Abstract
The goals of RMG 1 is to perform calibration measurements of the short circuit current of reference solar cells under Standard Test Conditions (ISTC) and spectral response (SR) from at least two solar cells using the polychromatic SR method and to produce an uncertainty budget of the polychromatic method used at the facility at CREST, LU. The spectral responsivity and the spectra are essential for spectral mismatch and the uncertainty of the spectral mismatch for calibration of the ISTC. Hence PTB realized lowest measurement uncertainties for the calibration of ISTC of reference solar cells and serve as a qualified World Photovoltaic Scale (WPVS) laboratory.

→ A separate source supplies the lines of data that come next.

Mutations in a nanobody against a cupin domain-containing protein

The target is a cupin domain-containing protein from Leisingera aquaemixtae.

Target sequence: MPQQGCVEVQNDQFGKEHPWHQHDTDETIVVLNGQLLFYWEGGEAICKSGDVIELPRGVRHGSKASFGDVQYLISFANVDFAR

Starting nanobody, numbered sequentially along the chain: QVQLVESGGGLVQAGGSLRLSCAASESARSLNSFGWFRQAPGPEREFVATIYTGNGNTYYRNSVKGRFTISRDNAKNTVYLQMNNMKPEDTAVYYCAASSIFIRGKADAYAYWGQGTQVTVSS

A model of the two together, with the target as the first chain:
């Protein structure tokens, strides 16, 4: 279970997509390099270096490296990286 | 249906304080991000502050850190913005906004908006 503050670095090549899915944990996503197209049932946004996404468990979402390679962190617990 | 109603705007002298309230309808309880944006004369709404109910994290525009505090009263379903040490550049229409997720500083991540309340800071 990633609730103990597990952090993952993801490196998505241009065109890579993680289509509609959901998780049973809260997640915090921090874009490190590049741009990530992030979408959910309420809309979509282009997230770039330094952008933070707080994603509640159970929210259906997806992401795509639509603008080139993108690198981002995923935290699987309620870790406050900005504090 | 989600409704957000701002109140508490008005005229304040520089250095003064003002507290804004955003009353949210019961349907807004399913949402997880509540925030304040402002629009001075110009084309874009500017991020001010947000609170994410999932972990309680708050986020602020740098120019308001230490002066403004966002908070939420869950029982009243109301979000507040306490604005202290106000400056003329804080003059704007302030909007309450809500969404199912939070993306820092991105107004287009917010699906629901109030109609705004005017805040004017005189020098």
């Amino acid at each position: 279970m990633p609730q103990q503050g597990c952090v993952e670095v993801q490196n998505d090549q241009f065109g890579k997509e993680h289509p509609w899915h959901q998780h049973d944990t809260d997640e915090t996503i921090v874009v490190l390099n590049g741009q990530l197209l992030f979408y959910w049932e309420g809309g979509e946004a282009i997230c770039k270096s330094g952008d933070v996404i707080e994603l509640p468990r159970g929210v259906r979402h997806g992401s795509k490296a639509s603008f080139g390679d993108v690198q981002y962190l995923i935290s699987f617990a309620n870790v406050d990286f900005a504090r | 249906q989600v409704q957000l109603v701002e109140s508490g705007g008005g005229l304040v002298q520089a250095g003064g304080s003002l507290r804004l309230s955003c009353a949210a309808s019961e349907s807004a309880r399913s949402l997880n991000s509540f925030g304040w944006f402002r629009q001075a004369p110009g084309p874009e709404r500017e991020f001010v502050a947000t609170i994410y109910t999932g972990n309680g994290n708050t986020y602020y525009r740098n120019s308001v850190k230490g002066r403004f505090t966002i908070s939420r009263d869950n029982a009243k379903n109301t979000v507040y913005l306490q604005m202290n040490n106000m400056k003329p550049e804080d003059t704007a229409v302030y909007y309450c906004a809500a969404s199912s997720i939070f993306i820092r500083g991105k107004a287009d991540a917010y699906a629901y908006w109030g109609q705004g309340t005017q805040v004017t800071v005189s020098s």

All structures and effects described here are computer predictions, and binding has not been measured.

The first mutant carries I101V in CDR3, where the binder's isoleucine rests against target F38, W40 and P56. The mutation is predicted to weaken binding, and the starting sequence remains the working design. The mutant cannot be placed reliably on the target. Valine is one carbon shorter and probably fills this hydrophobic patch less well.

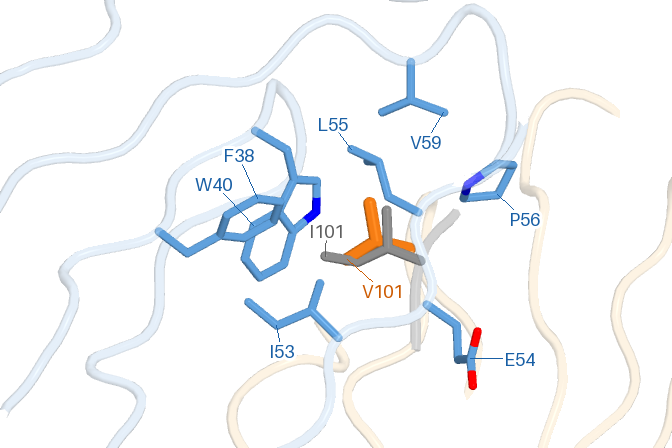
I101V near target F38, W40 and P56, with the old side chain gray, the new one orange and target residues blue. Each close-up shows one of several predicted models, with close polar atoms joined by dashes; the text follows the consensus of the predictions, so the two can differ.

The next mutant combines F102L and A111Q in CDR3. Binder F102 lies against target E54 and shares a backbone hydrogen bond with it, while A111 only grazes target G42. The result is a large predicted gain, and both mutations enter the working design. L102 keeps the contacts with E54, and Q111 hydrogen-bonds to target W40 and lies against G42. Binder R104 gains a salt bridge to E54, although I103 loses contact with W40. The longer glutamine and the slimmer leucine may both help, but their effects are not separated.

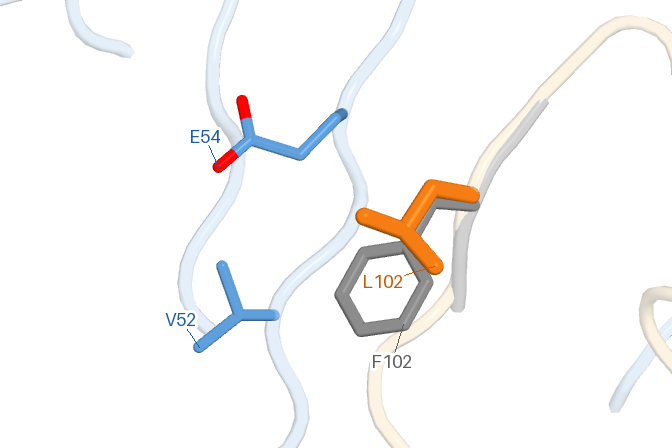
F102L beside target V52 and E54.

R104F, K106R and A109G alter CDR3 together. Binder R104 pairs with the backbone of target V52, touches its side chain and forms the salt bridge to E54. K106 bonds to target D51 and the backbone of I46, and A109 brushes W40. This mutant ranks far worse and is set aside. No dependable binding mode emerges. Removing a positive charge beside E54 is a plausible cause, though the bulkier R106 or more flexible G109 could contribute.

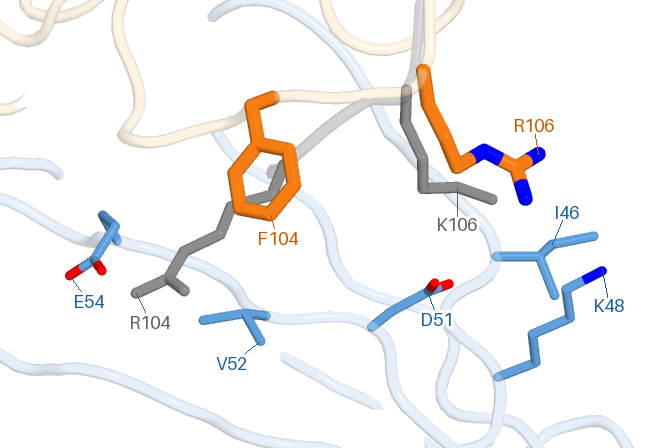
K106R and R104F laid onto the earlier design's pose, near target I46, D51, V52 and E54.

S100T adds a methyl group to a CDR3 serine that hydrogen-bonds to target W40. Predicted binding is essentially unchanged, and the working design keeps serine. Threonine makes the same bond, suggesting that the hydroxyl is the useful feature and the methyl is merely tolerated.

The facilities of PTB are based on the successfully applied Differential Spectral Responsivity (DSR) method that allows the determination of the absolute spectral responsivity and nonlinearity of solar cells with the lowest uncertainties. This method uses the combination of a modulated monochromatic beam and steady state white light (bias) sources. But the size of the calibrated solar cells is limited by the signal to noise ratio due to the power of the monochromatic beam. To solve this problem, a much stronger monochromatic light source would be necessary. The Loughborough University (LU) solves this problem with a workaround. The LU uses a polychromatic DSR facility to improve the signal to noise ratio. This is realized with a white light flasher and different optical filters. The spectral responsivity can be calculated with the knowledge of the polychromatic spectra and the related currents.
A set of three solar cells was investigated at PTB and LU. The research stay was used to transfer knowledge between the researcher and the guest organisation. The polychromatic method of LU can’t be finished, because the spectrometer was not working. A characterisation of selected components of the SR-facility at LU was performed. Instead of polychromatic method was a common calibration performed at LU, CREST.

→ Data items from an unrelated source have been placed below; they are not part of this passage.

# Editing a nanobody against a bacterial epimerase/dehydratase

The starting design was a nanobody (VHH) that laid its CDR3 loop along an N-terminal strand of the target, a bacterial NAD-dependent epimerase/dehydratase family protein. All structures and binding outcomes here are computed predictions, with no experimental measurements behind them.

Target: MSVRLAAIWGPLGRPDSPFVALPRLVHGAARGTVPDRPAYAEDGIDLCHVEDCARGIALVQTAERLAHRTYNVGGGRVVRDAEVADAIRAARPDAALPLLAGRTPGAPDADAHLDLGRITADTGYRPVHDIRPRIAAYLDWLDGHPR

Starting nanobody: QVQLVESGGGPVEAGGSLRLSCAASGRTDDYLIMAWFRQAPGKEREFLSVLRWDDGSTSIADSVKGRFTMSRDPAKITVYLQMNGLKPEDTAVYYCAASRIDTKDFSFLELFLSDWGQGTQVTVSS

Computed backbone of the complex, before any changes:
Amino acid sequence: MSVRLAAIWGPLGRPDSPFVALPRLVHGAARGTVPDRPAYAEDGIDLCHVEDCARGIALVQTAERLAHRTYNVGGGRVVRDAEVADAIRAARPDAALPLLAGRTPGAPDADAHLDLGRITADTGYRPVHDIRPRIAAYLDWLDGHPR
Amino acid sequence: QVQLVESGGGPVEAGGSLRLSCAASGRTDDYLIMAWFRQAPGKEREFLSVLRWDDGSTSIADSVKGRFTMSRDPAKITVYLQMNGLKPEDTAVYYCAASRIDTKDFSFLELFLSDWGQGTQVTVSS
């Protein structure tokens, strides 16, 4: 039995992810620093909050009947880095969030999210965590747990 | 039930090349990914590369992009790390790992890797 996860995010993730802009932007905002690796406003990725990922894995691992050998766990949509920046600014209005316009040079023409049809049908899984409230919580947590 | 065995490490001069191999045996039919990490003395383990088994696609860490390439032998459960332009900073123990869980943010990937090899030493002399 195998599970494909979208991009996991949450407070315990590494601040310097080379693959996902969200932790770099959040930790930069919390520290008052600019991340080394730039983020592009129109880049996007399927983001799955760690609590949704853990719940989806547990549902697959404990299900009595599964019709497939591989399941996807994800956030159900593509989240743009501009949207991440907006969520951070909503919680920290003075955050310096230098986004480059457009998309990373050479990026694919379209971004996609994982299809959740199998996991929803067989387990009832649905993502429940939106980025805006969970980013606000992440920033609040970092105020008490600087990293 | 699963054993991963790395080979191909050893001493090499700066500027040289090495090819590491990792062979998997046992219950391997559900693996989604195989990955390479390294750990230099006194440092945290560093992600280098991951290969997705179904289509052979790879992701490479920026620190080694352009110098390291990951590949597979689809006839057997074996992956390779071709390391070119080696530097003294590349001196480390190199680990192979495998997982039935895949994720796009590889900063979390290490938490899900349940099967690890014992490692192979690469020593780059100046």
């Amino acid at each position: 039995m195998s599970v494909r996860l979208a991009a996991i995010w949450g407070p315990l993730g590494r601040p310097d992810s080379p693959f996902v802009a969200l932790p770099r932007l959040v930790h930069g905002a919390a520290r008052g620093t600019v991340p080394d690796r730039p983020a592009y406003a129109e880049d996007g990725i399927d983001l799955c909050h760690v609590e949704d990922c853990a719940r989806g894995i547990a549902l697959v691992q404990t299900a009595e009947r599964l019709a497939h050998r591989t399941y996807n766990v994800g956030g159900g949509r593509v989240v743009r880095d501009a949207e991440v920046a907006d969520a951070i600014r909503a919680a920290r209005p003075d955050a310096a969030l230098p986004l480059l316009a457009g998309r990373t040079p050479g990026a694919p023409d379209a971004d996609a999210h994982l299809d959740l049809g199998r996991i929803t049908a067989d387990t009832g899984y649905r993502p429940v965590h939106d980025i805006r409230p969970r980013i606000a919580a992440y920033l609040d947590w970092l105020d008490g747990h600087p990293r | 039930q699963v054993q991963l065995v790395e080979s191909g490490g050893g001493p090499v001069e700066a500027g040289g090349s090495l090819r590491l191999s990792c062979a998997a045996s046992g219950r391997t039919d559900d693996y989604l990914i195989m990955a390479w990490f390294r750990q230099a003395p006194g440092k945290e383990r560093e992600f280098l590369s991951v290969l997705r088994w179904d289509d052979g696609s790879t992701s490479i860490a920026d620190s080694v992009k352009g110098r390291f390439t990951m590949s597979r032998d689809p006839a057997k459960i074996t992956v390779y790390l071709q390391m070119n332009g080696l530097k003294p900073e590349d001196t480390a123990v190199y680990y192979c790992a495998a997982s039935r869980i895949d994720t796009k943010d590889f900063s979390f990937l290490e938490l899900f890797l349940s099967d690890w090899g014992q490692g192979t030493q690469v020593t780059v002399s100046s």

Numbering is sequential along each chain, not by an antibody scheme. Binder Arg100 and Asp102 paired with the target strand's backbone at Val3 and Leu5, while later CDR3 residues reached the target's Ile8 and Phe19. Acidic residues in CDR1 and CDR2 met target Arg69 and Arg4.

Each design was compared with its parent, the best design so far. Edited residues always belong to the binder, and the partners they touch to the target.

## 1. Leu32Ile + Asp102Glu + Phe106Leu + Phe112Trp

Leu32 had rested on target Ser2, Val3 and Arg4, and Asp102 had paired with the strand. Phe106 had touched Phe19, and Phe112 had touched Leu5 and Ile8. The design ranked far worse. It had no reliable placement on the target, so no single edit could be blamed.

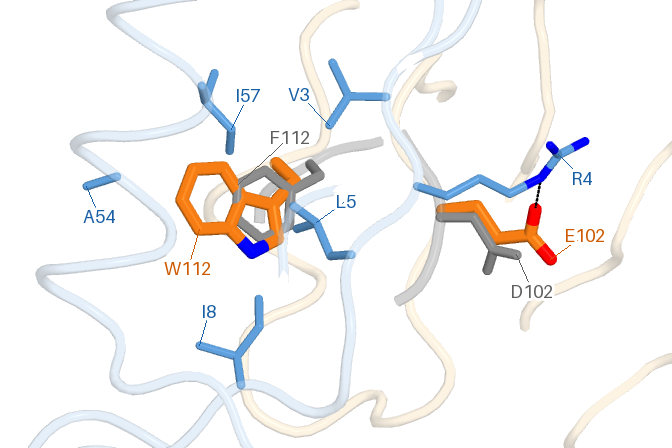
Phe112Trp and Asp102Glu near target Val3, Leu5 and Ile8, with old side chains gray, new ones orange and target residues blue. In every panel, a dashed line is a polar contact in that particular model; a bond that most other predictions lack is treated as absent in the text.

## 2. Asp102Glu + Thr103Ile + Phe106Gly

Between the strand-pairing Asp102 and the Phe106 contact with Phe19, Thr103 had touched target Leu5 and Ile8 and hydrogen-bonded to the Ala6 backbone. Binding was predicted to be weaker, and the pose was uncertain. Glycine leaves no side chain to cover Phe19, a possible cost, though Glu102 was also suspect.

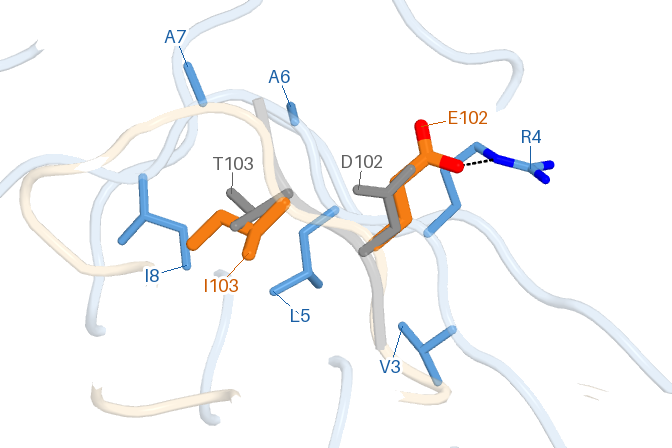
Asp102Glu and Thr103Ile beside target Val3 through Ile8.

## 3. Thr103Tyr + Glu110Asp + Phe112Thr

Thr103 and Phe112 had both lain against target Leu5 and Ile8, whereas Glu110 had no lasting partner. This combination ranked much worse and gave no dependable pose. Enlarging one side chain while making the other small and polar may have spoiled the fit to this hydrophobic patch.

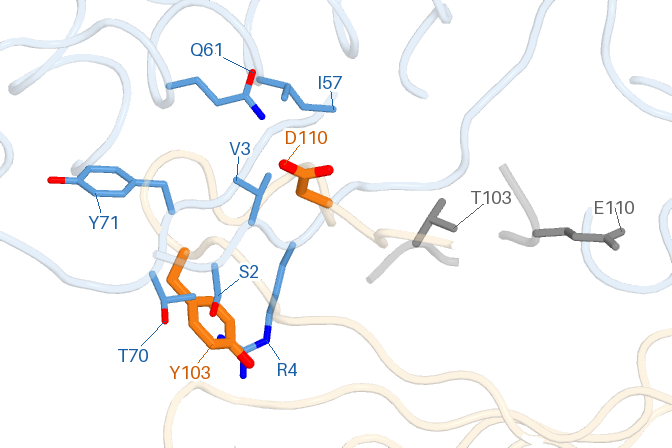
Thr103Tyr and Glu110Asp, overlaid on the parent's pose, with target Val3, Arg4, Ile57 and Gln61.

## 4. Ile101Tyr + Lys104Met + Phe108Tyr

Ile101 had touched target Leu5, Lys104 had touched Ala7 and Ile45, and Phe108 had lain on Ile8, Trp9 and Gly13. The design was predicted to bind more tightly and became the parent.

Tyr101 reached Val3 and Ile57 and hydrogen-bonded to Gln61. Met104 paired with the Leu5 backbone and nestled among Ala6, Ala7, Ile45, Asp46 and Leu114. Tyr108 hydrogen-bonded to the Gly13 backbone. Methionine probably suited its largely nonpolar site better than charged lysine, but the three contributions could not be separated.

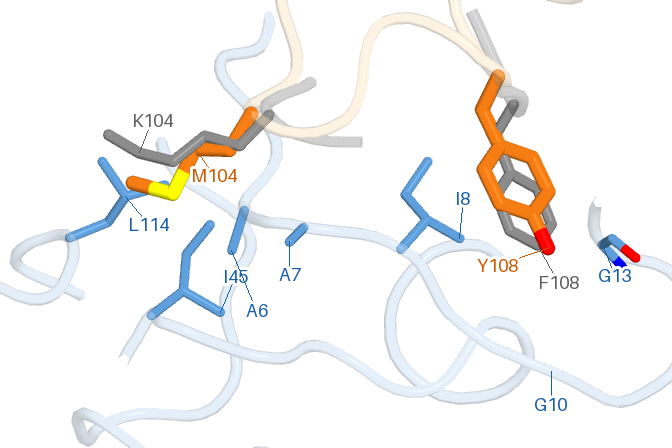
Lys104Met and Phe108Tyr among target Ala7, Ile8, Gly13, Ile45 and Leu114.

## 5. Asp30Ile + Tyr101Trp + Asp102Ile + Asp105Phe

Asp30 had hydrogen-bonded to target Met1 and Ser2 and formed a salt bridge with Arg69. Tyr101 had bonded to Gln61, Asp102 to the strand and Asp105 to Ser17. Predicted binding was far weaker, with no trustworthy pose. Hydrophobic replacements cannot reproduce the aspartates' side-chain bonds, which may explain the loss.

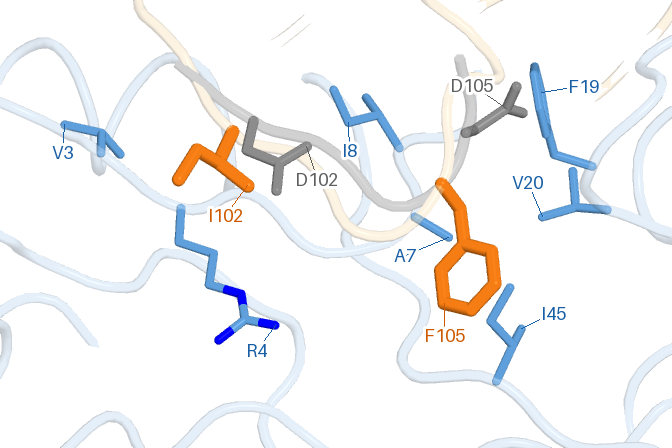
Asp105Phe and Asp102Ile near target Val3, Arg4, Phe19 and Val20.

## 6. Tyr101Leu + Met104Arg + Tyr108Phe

Table 1: Results of the short-circuit currents under Standard Test Conditions (ISTC) with the DSR-facility at PTB and the PASAN 3b at LU. Also are the En-number (see equation (9)) shown for a conformity of both facilities. In a last step was Sample #1 used as reference solar cell.

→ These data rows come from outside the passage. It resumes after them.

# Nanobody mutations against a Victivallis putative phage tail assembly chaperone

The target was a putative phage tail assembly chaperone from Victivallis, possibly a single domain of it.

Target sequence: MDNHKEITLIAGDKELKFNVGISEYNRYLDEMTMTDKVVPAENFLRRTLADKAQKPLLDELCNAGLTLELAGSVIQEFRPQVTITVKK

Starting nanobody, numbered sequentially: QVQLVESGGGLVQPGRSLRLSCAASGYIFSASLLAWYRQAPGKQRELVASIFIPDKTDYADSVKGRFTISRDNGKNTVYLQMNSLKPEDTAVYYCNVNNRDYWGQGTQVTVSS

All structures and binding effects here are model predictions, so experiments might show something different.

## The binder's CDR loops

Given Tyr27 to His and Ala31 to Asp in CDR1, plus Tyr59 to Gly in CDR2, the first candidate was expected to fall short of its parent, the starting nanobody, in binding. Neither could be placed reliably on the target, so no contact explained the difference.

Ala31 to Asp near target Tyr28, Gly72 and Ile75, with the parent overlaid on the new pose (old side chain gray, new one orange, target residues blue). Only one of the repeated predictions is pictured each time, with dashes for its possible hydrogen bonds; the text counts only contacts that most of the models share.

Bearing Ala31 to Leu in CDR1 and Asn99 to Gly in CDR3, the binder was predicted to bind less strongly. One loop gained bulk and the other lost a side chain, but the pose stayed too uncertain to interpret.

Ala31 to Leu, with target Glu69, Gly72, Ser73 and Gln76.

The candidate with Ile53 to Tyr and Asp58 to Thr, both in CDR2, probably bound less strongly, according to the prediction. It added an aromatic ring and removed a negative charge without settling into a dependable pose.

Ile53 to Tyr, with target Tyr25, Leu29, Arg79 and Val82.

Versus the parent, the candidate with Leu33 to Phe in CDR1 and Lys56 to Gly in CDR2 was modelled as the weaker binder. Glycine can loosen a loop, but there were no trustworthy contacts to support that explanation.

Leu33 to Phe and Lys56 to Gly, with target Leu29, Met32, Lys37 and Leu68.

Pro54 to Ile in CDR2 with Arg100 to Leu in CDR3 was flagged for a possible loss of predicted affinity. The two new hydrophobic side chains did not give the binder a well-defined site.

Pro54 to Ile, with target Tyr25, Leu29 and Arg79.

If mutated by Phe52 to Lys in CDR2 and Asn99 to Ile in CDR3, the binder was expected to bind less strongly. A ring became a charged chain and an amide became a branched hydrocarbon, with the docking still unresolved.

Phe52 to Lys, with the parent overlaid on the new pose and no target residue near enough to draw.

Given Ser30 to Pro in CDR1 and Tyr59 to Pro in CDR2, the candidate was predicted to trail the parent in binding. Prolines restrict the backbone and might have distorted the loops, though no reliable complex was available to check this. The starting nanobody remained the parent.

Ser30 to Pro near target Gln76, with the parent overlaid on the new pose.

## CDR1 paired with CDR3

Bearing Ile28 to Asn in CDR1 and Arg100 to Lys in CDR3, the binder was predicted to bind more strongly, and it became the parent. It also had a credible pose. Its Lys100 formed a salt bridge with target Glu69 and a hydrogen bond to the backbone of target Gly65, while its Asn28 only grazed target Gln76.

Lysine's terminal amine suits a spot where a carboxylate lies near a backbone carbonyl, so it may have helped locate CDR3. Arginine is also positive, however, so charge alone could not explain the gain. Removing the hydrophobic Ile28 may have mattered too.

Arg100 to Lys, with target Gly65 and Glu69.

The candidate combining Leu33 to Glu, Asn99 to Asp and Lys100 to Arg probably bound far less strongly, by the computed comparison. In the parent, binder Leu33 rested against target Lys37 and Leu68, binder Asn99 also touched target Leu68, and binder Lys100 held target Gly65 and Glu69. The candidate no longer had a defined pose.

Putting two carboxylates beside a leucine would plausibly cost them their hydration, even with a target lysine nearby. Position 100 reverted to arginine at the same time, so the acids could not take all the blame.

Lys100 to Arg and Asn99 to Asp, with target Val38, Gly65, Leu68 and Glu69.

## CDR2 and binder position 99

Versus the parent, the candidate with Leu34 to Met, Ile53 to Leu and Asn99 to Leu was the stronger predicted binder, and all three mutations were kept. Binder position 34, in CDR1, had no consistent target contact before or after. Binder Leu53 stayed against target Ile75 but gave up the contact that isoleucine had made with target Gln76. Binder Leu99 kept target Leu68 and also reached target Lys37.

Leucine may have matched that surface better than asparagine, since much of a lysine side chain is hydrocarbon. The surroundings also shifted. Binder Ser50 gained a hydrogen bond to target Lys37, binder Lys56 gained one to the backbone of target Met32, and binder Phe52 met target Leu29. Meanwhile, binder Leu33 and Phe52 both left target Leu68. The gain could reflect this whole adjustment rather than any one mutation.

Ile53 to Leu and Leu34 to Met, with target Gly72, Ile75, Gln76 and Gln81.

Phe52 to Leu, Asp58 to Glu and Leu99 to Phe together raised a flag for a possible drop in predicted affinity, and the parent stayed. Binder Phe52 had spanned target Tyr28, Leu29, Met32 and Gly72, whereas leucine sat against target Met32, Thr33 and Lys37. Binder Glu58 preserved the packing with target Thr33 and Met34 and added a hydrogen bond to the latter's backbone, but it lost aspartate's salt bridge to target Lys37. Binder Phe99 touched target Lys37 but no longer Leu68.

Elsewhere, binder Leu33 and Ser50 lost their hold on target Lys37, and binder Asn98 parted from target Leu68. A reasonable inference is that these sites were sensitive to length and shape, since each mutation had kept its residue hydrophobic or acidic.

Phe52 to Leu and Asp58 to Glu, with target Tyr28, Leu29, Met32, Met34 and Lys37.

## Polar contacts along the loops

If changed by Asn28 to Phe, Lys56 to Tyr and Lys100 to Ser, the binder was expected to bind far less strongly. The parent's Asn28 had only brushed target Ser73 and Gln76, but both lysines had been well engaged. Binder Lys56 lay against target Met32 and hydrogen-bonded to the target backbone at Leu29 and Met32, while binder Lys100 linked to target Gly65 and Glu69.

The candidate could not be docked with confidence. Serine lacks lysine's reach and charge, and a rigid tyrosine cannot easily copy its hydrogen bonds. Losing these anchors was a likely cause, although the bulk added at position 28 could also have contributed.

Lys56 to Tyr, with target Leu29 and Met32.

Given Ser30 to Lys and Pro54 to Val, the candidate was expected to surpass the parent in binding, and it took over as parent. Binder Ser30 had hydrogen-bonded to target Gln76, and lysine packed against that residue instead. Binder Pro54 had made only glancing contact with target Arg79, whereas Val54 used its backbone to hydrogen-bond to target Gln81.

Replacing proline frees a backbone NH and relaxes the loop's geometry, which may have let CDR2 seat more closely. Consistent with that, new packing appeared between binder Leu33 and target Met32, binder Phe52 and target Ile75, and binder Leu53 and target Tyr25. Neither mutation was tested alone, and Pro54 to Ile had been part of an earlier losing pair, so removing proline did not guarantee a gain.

| ID | PTB ISTC, PTB / mA | LU ISTC, LU / mA | En-number | LU ISTC, LU / mA with reference Sample #1 |
| Sample #1 | 141,11 ± 0,74 | 141,2 ± 3,9 | 0,03 | - |
| Sample #2 | 140,07 ± 0,74 | 140,3 ± 3,8 | 0,06 | 140,2 |
| Sample #3 | 35,70 ± 0,20 | (36,3 ± 1,0) | (0,59) | (36,2) |
The results of the common calibrations with the facilities at PTB and LU show a nearly perfect agreement. The En-numbers are less than 1 and very close to 0. This is a perfect agreement of both facilities.